Answer:
Step-by-step explanation:
Hello!
The variable is
X: lifespan of an item
This variable has a normal distribution X~N(μ;σ²)
μ= 5.8 years
σ= 1.7 years
The normal distribution is symmetric, centered on μ, asymptotic to -∞ and +∞. The shortest lifespans will be on the left tail of the distribution and the longest lifespans will be on the right tail. You have to determine how many years the 1% of the items with the shortest lifespan will, this is, the value that separates the bottom 1% of the distribution, symbolically:
P(X≤x₀)= 0.01
Where x₀ represents the value of lifespan you were asked for.
To determine this value you have to work using the standard normal distribution. Derived from the normality distribution is the standard normal distribution. Considering a random variable X with normal distribution, mean μ and variance δ², the variable Z =(X-μ)/δ ~N(0;1) is determined.
The standard normal distribution is tabulated.

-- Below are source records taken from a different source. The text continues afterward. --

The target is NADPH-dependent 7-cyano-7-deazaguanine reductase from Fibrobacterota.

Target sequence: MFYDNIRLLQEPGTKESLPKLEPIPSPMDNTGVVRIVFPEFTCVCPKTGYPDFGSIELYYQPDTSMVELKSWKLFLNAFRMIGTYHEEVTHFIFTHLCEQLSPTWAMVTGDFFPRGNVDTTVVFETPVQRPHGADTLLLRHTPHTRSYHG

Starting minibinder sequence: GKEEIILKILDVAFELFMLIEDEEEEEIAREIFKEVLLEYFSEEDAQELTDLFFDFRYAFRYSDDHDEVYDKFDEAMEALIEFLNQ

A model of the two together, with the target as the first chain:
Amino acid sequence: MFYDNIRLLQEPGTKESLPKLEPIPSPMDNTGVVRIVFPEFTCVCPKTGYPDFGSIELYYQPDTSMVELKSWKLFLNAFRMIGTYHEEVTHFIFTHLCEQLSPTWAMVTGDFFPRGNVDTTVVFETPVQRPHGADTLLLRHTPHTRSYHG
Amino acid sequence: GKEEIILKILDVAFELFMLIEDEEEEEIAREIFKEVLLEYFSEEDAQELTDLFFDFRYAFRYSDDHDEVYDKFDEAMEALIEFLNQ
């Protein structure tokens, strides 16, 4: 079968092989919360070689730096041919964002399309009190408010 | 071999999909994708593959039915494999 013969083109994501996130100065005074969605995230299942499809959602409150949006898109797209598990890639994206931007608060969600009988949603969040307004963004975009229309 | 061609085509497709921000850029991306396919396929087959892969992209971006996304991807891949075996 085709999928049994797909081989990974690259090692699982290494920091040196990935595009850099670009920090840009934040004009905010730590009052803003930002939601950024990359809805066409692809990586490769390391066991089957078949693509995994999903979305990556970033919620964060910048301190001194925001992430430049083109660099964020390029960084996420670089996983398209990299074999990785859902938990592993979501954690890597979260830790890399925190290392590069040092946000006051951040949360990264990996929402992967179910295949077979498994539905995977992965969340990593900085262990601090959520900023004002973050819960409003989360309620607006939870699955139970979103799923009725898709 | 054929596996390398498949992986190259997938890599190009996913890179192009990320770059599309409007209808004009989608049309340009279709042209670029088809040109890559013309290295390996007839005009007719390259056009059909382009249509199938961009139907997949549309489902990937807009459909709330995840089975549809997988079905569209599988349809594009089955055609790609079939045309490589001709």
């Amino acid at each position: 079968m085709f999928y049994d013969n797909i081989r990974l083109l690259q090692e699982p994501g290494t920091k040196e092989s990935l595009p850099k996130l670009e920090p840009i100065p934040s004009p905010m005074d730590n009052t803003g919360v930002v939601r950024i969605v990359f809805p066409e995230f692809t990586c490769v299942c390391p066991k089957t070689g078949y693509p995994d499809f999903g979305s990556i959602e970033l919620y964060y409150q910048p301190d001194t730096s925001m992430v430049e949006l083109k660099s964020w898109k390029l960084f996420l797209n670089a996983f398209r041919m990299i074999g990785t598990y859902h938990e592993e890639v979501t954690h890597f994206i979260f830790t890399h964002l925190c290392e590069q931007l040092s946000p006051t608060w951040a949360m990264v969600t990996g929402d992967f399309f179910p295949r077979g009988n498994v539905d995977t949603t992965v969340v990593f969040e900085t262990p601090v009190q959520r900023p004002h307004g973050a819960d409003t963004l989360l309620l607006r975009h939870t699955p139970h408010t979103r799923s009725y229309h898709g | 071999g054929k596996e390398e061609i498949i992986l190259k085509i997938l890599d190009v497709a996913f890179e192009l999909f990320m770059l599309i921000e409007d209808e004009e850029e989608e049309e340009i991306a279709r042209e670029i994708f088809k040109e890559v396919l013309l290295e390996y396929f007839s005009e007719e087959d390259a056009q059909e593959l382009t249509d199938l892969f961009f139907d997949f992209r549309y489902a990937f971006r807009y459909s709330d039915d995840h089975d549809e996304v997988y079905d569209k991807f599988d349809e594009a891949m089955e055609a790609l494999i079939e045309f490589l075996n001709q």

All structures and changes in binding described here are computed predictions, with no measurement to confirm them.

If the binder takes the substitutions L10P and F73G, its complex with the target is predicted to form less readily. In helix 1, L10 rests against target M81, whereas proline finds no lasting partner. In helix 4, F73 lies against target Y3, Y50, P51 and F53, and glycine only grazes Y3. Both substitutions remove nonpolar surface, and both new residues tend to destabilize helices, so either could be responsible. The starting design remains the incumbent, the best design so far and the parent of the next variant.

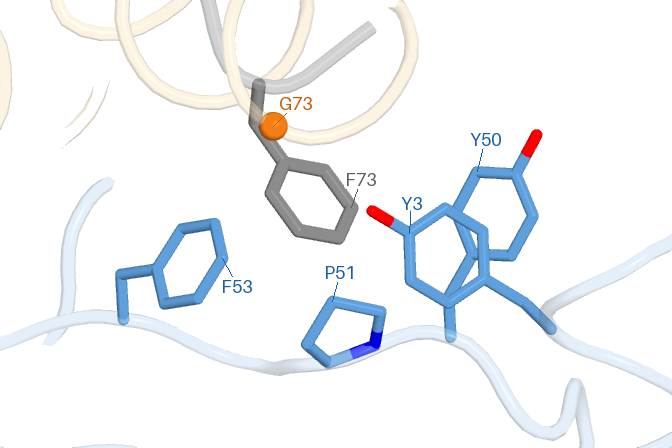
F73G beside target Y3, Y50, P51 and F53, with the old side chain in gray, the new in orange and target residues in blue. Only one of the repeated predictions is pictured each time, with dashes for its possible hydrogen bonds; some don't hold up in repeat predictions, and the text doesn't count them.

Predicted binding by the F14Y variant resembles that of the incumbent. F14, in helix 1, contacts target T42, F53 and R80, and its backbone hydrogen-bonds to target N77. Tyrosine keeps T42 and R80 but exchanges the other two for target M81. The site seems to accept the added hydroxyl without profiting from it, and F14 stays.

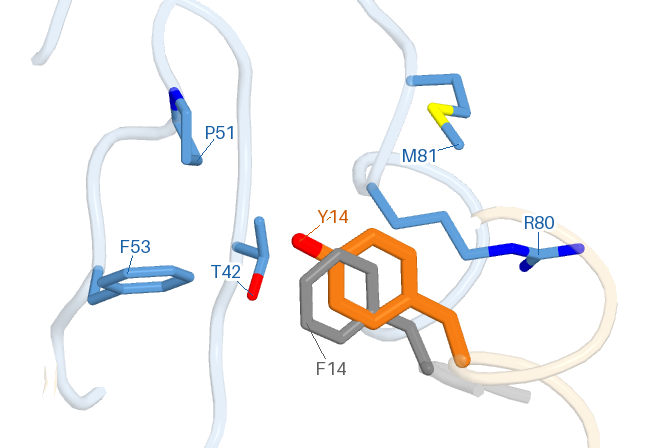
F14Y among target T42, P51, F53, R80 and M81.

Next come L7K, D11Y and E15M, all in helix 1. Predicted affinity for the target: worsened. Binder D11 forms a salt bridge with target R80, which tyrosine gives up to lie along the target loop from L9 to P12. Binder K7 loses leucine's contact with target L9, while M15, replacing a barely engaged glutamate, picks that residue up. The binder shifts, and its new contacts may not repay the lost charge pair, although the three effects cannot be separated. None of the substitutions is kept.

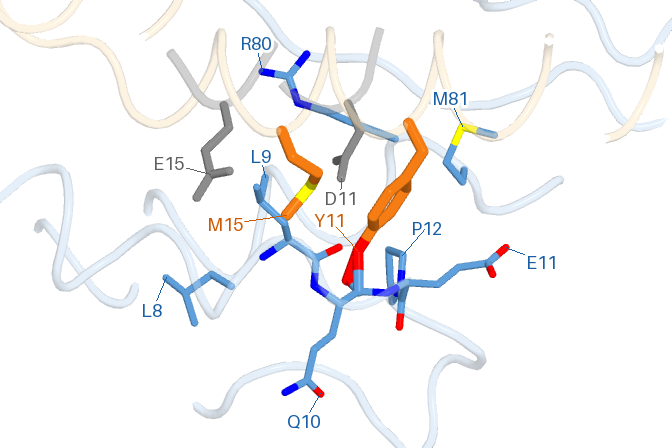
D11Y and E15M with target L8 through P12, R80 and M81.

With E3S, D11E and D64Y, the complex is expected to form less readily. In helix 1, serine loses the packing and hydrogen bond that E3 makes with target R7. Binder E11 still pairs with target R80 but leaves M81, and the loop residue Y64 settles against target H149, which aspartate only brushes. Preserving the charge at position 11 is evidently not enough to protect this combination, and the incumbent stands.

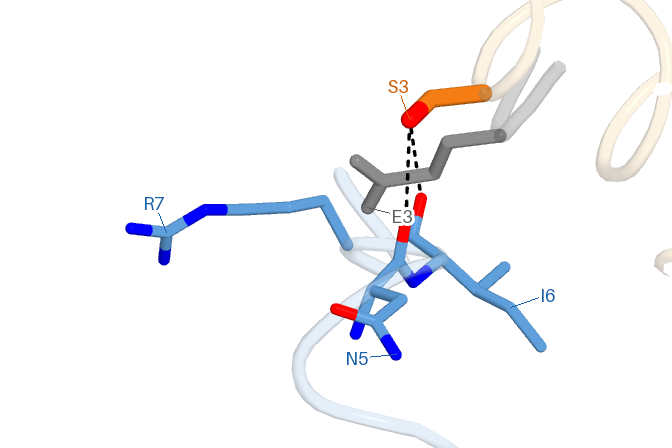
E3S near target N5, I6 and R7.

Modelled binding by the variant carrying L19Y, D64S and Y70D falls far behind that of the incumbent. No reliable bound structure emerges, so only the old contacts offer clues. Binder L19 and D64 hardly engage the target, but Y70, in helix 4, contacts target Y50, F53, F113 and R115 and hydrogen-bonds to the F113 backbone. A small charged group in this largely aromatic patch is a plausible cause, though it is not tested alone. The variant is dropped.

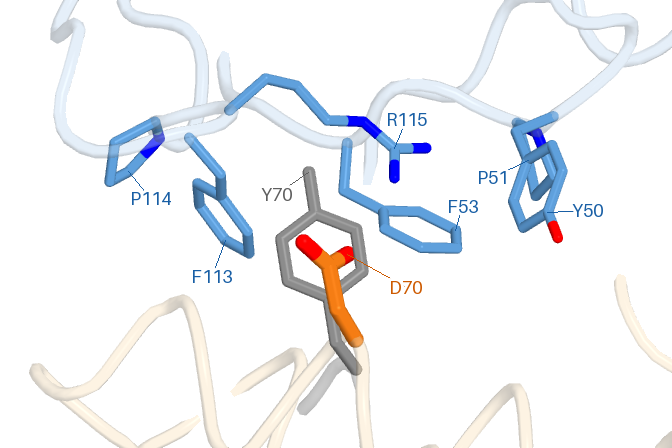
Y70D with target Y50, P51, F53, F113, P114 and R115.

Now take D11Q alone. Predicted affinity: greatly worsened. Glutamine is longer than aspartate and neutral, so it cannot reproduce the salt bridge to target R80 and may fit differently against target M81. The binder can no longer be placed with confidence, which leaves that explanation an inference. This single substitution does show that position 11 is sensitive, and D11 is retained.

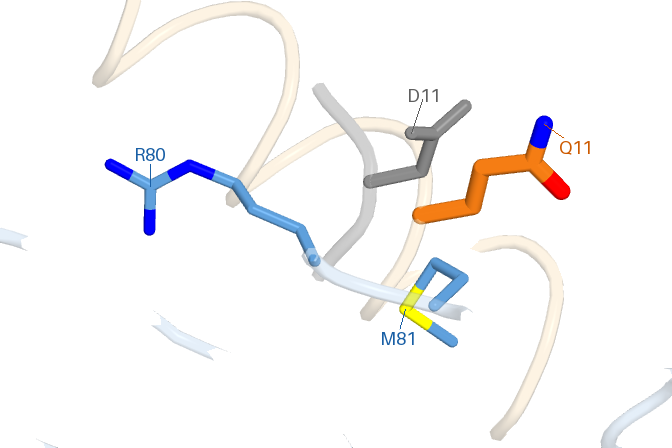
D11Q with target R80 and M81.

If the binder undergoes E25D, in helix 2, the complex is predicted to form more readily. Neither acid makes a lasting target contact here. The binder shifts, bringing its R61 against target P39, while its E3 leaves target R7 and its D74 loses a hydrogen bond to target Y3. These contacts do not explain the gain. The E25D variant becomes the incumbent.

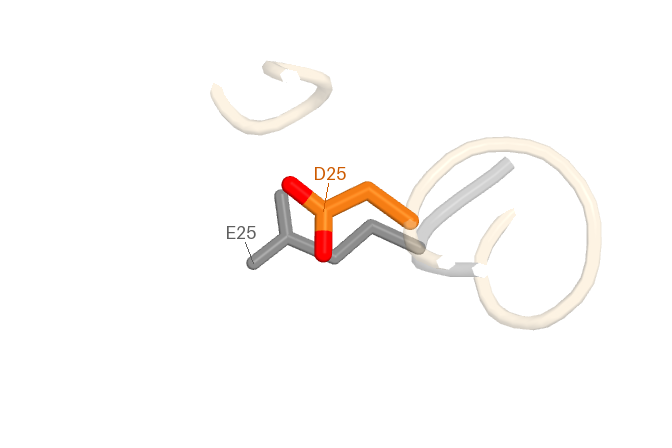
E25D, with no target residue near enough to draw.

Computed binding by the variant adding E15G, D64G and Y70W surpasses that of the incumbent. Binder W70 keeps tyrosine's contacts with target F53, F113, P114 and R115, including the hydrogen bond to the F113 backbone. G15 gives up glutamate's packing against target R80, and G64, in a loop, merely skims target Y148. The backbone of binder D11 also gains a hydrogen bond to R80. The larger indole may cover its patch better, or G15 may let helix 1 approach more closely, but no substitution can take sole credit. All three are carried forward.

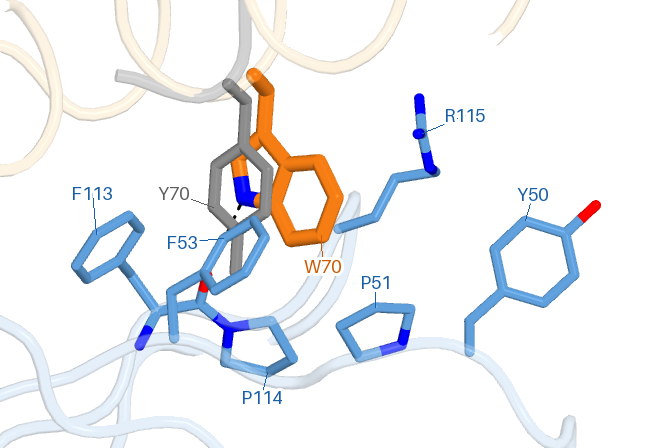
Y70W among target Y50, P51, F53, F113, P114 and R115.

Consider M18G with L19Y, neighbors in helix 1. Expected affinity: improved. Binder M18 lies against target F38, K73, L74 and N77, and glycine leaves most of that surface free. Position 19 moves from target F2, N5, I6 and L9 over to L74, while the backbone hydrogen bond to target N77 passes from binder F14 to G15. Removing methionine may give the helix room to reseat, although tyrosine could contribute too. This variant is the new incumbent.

Any value of any random variable X with normal distribution can be "converted" by subtracting the variable from its mean and dividing it by its standard deviation.
So to calculate each of the asked probabilities, you have to first, "transform" the value of the variable to a value of the standard normal distribution Z, then you use the standard normal tables to reach the corresponding probability.
So under the standard normal distribution you have to determine the Z value that divides the bottom 1% of the distribution from the top 99%
P(Z≤z₀)= 0.01
Using the standard normal table you have to determine the value of z₀ (it is located in the left tail of the distribution so the value is negative)
z₀= -2.33
Now you have to "translate" the value of Z to a value of the variable of interest:
z₀ =( x₀-μ)/δ
(z₀*δ) =x₀-μ
(z₀*δ)+μ=x₀
x₀= (-2.33*1.7)+5.8= 1.839 years
The lifespan that marks the shortest 1% of the distribution is 1.839
I hope this helps!